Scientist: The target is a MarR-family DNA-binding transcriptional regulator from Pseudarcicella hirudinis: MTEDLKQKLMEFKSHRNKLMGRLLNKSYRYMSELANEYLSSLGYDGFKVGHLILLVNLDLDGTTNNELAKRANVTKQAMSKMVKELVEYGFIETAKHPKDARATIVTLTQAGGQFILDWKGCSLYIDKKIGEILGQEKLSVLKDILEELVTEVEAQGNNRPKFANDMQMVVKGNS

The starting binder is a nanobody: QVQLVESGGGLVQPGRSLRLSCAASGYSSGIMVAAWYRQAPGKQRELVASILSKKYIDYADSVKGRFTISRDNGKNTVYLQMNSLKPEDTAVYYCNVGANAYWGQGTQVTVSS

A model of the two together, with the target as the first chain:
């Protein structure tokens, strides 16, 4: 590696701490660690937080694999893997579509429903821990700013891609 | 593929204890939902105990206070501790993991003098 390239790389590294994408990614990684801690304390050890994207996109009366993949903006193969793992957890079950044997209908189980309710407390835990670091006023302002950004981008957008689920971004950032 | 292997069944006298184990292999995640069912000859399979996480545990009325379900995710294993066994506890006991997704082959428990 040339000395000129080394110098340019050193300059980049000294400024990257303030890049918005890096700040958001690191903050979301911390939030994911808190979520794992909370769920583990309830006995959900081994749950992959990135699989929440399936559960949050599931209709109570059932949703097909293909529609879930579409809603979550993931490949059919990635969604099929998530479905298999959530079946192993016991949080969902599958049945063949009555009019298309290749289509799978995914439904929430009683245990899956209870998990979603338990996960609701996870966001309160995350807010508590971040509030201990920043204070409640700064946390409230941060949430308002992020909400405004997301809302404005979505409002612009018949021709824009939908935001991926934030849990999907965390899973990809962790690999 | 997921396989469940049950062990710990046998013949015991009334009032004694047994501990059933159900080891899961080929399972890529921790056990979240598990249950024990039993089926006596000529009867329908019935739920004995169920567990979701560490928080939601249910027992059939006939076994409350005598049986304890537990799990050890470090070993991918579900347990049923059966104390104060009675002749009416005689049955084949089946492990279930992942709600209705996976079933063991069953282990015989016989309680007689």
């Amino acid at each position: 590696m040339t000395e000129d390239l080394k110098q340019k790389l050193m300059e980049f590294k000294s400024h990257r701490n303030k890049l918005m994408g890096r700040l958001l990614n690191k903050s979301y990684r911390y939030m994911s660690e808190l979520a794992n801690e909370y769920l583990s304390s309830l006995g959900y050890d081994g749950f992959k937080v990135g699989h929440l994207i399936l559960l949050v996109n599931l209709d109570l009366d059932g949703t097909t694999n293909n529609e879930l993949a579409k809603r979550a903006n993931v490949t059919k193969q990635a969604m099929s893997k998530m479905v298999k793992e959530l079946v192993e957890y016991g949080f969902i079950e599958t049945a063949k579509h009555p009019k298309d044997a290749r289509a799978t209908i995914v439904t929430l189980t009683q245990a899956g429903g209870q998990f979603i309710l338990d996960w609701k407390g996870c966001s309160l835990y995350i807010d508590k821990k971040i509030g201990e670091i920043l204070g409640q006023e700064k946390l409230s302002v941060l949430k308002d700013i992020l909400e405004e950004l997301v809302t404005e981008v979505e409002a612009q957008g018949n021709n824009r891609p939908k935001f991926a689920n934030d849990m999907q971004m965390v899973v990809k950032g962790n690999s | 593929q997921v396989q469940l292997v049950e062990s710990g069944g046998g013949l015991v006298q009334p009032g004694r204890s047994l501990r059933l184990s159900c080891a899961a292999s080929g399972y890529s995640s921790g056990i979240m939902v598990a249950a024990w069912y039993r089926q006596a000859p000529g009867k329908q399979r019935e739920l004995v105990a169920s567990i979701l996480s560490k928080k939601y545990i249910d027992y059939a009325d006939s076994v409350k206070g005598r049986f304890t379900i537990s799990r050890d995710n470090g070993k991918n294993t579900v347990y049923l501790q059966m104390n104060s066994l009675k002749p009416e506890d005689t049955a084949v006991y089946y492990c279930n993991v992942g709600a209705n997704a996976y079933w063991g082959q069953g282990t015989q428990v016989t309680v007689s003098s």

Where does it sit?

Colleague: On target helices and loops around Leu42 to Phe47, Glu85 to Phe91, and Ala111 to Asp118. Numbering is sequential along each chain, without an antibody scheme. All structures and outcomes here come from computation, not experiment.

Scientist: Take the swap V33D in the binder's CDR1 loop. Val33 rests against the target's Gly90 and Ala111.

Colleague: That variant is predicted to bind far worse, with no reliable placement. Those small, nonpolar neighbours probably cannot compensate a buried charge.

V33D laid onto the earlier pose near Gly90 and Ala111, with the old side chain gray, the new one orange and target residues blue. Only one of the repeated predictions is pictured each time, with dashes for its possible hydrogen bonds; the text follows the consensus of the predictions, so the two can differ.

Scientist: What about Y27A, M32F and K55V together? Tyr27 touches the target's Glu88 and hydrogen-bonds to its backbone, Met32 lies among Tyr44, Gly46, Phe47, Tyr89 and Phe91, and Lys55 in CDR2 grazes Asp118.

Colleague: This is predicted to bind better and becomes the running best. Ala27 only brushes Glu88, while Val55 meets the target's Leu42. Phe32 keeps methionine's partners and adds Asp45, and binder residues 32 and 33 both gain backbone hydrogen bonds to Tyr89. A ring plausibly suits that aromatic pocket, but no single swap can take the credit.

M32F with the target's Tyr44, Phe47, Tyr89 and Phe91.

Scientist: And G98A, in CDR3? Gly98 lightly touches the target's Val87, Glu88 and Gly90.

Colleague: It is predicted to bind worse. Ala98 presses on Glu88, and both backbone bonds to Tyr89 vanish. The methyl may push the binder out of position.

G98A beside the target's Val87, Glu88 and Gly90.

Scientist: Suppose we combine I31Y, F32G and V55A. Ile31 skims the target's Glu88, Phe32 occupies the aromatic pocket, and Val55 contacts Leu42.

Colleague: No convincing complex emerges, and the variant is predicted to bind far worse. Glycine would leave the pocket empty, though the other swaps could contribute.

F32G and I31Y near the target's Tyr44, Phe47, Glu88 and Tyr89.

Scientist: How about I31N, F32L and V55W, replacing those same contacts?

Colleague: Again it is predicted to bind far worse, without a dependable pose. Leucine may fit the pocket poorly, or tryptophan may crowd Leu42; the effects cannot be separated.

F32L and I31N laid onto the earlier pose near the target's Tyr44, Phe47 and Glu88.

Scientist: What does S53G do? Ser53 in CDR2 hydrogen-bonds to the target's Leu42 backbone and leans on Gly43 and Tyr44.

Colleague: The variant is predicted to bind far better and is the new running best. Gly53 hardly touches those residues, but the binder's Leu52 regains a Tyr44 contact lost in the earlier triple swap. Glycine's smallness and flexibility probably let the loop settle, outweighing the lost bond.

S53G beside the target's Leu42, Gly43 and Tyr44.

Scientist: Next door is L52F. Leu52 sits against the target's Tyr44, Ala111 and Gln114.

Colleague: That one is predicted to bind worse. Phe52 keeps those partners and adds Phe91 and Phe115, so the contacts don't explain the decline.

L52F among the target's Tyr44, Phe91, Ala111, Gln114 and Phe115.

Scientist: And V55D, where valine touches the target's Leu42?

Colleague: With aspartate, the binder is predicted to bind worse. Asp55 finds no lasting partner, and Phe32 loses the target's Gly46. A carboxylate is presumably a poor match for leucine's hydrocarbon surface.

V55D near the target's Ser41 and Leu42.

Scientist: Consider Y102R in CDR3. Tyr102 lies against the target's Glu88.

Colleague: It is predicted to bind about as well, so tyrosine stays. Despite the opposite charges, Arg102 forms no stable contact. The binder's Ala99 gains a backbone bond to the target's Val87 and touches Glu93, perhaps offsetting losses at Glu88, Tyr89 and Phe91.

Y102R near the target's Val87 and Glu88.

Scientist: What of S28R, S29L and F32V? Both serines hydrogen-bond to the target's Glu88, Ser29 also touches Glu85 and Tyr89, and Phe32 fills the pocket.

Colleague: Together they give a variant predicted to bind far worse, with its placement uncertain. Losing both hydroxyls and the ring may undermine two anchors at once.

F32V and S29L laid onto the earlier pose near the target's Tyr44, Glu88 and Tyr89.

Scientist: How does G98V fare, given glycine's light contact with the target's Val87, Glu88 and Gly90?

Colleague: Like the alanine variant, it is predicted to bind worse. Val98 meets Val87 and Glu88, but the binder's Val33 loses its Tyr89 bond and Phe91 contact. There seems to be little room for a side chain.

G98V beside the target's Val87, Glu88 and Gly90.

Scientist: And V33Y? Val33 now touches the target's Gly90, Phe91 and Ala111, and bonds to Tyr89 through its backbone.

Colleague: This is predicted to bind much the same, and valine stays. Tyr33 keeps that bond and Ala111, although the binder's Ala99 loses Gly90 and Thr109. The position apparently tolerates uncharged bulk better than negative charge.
******************************
→ Problem to work on
At the line with "Scientist: How does", begin reproducing the material above exactly, and continue through its last line.

→ Solution for this problem
Scientist: How does G98V fare, given glycine's light contact with the target's Val87, Glu88 and Gly90?

Colleague: Like the alanine variant, it is predicted to bind worse. Val98 meets Val87 and Glu88, but the binder's Val33 loses its Tyr89 bond and Phe91 contact. There seems to be little room for a side chain.

G98V beside the target's Val87, Glu88 and Gly90.

Scientist: And V33Y? Val33 now touches the target's Gly90, Phe91 and Ala111, and bonds to Tyr89 through its backbone.

Colleague: This is predicted to bind much the same, and valine stays. Tyr33 keeps that bond and Ala111, although the binder's Ala99 loses Gly90 and Thr109. The position apparently tolerates uncharged bulk better than negative charge.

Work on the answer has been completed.